Agent Engine Deployment - from ADK CLI
adk deploy agent_engine \
--project=$GOOGLE_CLOUD_PROJECT \
--region=$GOOGLE_CLOUD_LOCATION \
--staging_bucket=$STAGING_BUCKET \
--trace_to_cloud \
$AGENT_PATH
The same argument is used when you use ADK CLI to deploy to Cloud Run.
Agent Engine Deployment - from Python SDK
from vertexai.preview import reasoning_engines
...
adk_app = reasoning_engines.AdkApp(
agent=root_agent,
enable_tracing=True,
)
...
Cloud Run Deployment - from Python SDK
import os
from google.adk.cli.fast_api import get_fast_api_app
from fastapi import FastAPI
...
AGENT_DIR = os.path.dirname(os.path.abspath(__file__))
app: FastAPI = get_fast_api_app(
agents_dir=AGENT_DIR,
web=True,
trace_to_cloud=True,
)
...
If you plan to host the application on a different cloud platform or ingest your logs to another destination than Cloud Trace, you can customize OpenTelemetry configuration using environment variables or configuring trace provider and exporter instances in code.
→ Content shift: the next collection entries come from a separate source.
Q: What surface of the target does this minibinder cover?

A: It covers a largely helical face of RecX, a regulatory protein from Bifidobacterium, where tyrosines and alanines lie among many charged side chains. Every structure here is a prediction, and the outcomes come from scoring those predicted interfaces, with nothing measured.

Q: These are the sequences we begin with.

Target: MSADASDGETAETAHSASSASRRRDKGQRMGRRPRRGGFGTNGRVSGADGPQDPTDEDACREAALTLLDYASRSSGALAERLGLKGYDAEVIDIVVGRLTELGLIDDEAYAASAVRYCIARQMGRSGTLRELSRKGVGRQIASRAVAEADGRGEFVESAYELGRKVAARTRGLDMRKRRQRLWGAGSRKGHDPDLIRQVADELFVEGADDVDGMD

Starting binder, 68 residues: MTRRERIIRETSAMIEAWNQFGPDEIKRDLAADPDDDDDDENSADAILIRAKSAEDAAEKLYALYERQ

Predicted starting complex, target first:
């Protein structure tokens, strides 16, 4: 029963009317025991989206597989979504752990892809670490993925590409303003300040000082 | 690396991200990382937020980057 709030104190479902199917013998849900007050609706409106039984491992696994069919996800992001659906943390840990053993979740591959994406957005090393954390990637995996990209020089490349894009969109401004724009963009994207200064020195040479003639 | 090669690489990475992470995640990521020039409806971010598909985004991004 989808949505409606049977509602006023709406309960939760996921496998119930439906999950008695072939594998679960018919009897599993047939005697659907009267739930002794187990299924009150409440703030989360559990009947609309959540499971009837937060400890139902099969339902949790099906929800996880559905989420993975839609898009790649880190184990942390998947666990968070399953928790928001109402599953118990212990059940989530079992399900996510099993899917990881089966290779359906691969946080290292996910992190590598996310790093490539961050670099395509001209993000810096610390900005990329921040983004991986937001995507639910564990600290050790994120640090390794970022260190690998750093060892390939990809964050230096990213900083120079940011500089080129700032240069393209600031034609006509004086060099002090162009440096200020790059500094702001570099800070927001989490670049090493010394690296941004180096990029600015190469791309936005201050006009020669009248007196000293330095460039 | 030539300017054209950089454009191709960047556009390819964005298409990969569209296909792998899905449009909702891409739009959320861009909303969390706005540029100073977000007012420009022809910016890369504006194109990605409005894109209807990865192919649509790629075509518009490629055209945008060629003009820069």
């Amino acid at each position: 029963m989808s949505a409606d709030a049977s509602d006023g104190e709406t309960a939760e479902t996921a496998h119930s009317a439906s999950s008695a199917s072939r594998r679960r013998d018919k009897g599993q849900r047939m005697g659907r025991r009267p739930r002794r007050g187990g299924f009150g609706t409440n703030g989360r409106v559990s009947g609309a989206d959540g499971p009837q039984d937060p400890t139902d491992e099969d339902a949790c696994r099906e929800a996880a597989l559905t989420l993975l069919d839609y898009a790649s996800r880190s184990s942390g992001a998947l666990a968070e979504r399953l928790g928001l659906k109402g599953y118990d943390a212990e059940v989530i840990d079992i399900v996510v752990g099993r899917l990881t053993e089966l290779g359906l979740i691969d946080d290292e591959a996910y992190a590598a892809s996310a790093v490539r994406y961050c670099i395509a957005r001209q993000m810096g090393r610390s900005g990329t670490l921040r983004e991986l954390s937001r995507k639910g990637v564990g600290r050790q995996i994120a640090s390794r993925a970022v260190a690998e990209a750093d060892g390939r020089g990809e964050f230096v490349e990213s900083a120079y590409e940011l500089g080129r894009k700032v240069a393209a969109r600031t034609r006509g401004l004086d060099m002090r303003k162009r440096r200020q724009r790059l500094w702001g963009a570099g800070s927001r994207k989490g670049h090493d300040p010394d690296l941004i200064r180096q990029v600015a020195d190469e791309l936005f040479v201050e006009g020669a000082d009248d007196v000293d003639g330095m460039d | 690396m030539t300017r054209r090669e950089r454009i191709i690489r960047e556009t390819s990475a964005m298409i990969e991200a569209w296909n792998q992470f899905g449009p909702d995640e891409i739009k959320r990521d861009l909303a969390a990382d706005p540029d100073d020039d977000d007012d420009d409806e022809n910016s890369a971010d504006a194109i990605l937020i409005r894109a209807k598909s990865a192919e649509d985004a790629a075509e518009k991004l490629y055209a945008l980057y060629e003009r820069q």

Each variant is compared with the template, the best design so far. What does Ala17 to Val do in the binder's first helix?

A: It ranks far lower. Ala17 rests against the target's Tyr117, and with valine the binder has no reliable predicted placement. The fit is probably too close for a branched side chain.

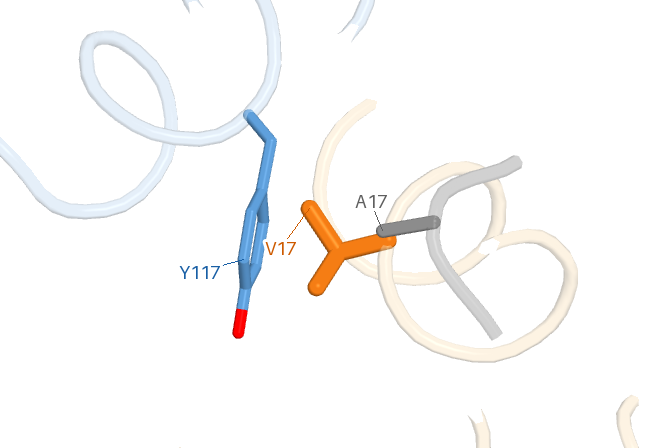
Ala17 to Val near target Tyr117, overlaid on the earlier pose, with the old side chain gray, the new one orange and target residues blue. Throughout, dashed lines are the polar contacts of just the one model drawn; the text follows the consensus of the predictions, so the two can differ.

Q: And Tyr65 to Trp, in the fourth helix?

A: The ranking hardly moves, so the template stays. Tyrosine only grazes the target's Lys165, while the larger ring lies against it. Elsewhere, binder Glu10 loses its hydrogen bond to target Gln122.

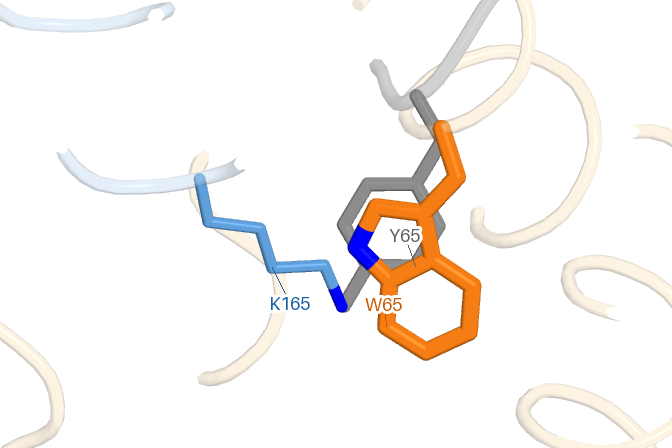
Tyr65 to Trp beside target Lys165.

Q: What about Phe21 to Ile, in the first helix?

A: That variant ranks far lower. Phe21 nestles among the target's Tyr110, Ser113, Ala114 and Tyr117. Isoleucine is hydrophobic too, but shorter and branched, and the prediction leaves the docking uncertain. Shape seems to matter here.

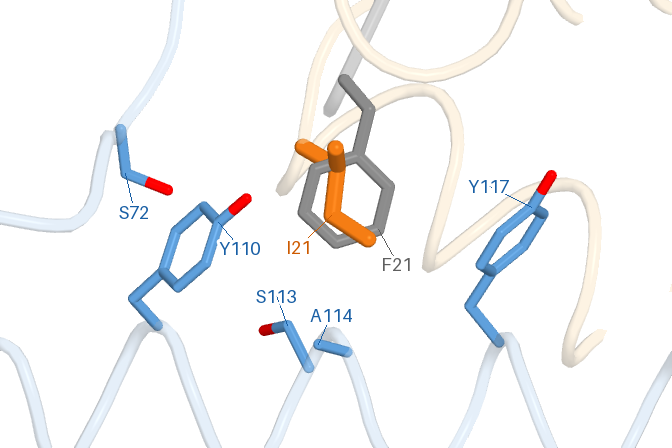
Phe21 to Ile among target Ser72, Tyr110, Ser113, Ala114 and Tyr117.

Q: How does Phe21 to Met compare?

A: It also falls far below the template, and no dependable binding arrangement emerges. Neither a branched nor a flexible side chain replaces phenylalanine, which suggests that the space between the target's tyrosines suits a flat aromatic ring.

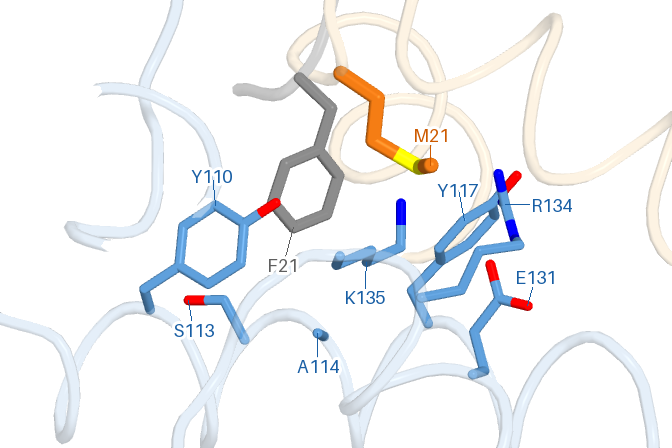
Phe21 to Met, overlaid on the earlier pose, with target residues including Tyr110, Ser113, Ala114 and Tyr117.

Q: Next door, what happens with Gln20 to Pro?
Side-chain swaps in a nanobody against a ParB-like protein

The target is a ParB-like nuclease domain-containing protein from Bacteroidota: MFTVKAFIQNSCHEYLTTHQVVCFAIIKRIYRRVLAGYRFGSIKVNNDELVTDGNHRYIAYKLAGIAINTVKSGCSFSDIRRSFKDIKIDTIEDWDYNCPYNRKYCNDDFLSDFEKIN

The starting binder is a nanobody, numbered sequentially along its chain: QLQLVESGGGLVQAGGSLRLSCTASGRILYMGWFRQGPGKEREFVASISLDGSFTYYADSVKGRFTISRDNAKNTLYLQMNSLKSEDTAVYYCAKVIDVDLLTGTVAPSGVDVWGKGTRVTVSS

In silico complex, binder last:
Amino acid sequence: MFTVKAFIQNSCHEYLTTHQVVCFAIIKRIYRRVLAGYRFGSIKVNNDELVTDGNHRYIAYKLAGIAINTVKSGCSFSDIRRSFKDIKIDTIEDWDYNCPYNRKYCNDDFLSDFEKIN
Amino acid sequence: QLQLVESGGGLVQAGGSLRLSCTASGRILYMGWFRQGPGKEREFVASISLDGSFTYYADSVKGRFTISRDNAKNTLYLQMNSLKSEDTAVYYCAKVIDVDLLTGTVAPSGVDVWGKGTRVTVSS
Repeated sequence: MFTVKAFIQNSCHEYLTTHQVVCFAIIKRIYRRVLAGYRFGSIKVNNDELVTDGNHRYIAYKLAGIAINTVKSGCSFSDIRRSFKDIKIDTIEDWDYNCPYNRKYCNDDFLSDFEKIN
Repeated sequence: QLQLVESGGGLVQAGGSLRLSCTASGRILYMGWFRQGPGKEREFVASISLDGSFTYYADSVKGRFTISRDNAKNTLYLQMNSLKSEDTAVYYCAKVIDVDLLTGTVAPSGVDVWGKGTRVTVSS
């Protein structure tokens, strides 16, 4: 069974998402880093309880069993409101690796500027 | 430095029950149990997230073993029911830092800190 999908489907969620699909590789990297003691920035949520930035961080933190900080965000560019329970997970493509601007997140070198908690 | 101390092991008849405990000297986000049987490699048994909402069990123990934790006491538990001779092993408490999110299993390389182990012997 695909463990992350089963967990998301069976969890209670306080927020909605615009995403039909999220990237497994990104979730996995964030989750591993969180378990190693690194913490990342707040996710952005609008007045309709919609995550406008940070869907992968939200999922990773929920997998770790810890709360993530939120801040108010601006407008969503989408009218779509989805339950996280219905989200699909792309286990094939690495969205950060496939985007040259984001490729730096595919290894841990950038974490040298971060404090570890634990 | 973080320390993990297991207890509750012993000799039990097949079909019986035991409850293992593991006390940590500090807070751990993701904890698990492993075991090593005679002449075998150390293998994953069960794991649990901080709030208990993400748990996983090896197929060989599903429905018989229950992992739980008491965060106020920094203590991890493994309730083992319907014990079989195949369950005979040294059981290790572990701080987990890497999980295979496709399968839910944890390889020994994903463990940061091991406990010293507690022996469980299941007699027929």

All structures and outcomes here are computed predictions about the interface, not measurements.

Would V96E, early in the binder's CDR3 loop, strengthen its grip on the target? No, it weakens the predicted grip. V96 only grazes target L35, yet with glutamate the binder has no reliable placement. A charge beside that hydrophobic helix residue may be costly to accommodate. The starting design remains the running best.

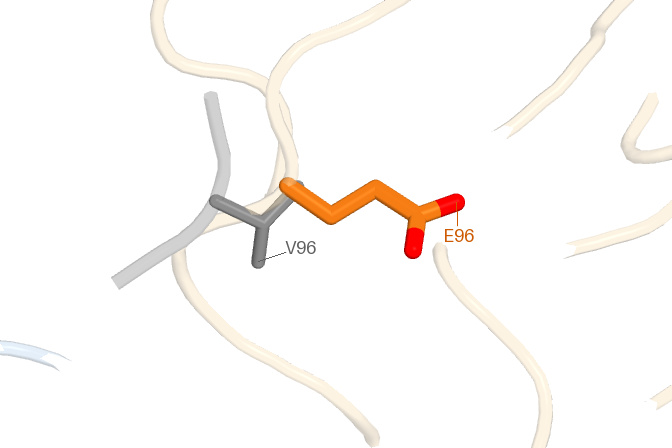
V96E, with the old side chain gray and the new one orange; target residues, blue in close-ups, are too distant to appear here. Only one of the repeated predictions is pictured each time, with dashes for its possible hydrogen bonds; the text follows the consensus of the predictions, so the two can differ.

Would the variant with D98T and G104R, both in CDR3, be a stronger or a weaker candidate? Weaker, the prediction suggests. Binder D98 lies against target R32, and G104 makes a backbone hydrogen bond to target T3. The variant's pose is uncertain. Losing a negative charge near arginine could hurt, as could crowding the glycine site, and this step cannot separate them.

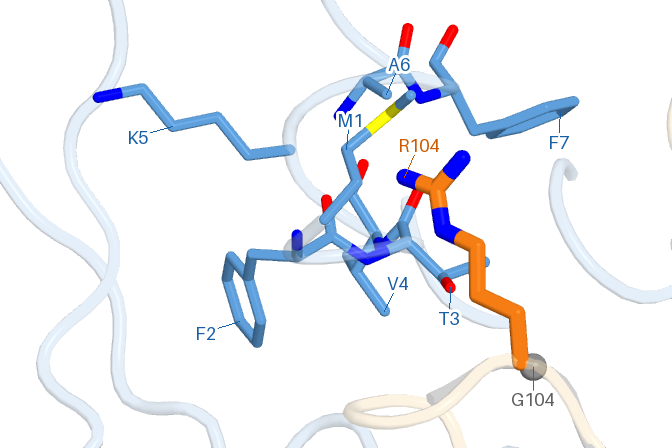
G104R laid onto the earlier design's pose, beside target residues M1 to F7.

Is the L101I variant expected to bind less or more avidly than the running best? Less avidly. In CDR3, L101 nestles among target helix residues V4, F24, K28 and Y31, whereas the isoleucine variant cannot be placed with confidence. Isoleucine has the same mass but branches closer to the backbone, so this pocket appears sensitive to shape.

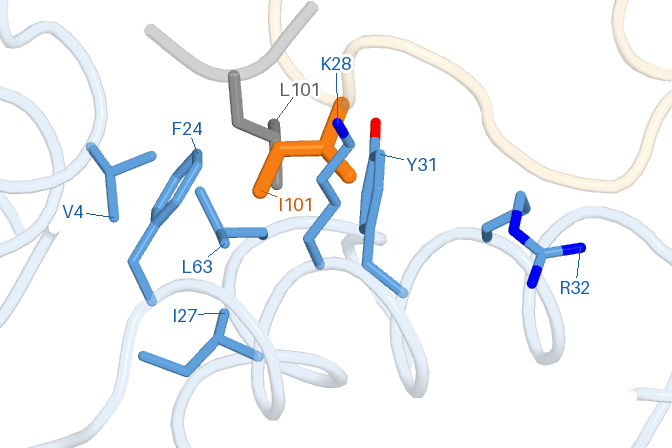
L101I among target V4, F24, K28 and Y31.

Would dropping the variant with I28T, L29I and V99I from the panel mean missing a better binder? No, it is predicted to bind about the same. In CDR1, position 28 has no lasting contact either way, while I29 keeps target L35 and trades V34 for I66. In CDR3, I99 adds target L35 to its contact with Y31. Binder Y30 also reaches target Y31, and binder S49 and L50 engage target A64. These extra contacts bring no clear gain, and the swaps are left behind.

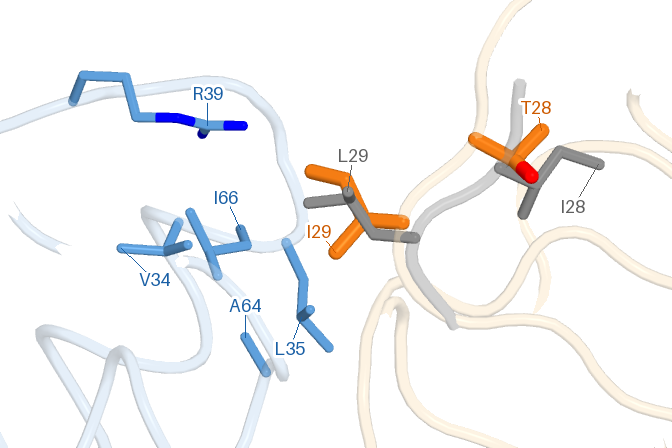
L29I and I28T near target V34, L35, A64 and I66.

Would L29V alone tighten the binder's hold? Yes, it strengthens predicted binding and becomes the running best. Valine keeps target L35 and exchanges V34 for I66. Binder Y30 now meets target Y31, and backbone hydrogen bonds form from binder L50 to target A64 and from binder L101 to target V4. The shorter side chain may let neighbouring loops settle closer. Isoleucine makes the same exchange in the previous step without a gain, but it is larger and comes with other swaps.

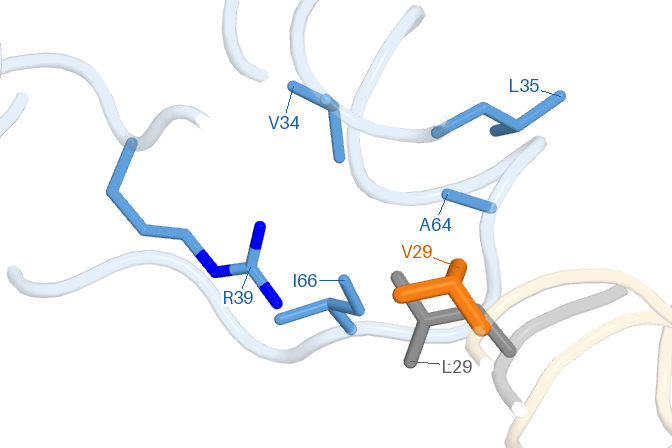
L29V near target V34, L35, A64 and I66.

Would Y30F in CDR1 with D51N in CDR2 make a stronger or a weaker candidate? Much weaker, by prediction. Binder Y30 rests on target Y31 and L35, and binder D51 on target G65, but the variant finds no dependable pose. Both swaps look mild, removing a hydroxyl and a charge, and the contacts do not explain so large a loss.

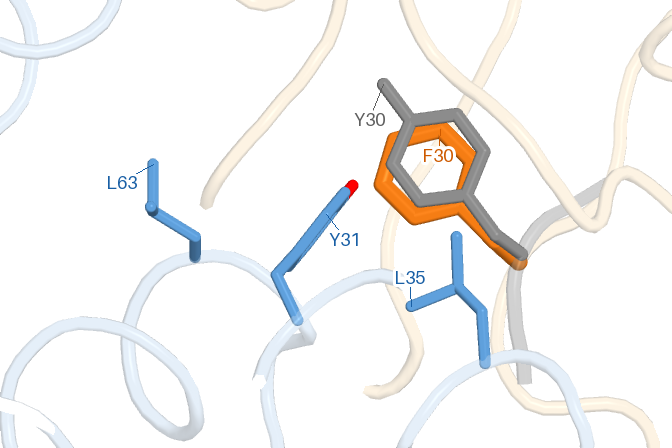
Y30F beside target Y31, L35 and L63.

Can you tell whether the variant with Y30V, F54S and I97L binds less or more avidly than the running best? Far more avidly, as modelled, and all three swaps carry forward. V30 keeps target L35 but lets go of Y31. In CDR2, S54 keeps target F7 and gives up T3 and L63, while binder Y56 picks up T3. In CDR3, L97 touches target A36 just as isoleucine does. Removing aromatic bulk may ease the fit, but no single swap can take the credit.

See this ADK example for configuring a custom trace exporter with ADK Runner instance or OpenTelemetry documentation about OTel exporters. You can find other examples for enabling and customizing tracing in ADK documentation.
Monitoring metrics
ADK does not generate metrics. In my opinion some metrics such as the size of the session or context might come in handy. However, my survey of developer community forums showed that there is no common ground about what metrics are useful for Agentic workflow. There is an agreement about LLM-based metric (e.g. number of tokens for LLM inference) which is out of scope of ADK. Developers can use ADK tracing capabilities to explore performance (timing) of the agents and tools of the agentic application.
Wrapping up
While manual observability instrumentation is always an option, it invariably comes with development and maintenance overhead. The ADK framework significantly reduces this burden by providing built-in observability capabilities. ADK is specifically designed to offer developers granular control over log and trace formatting and ingestion. This allows for seamless integration of ADK’s observability data into your existing workflows, providing a comprehensive view of your application’s performance with minimal additional code. Crucially, when deploying your agentic application to Google Cloud, you benefit from out-of-the-box tracing and logging ingestion and correlation, further simplifying your observability strategy.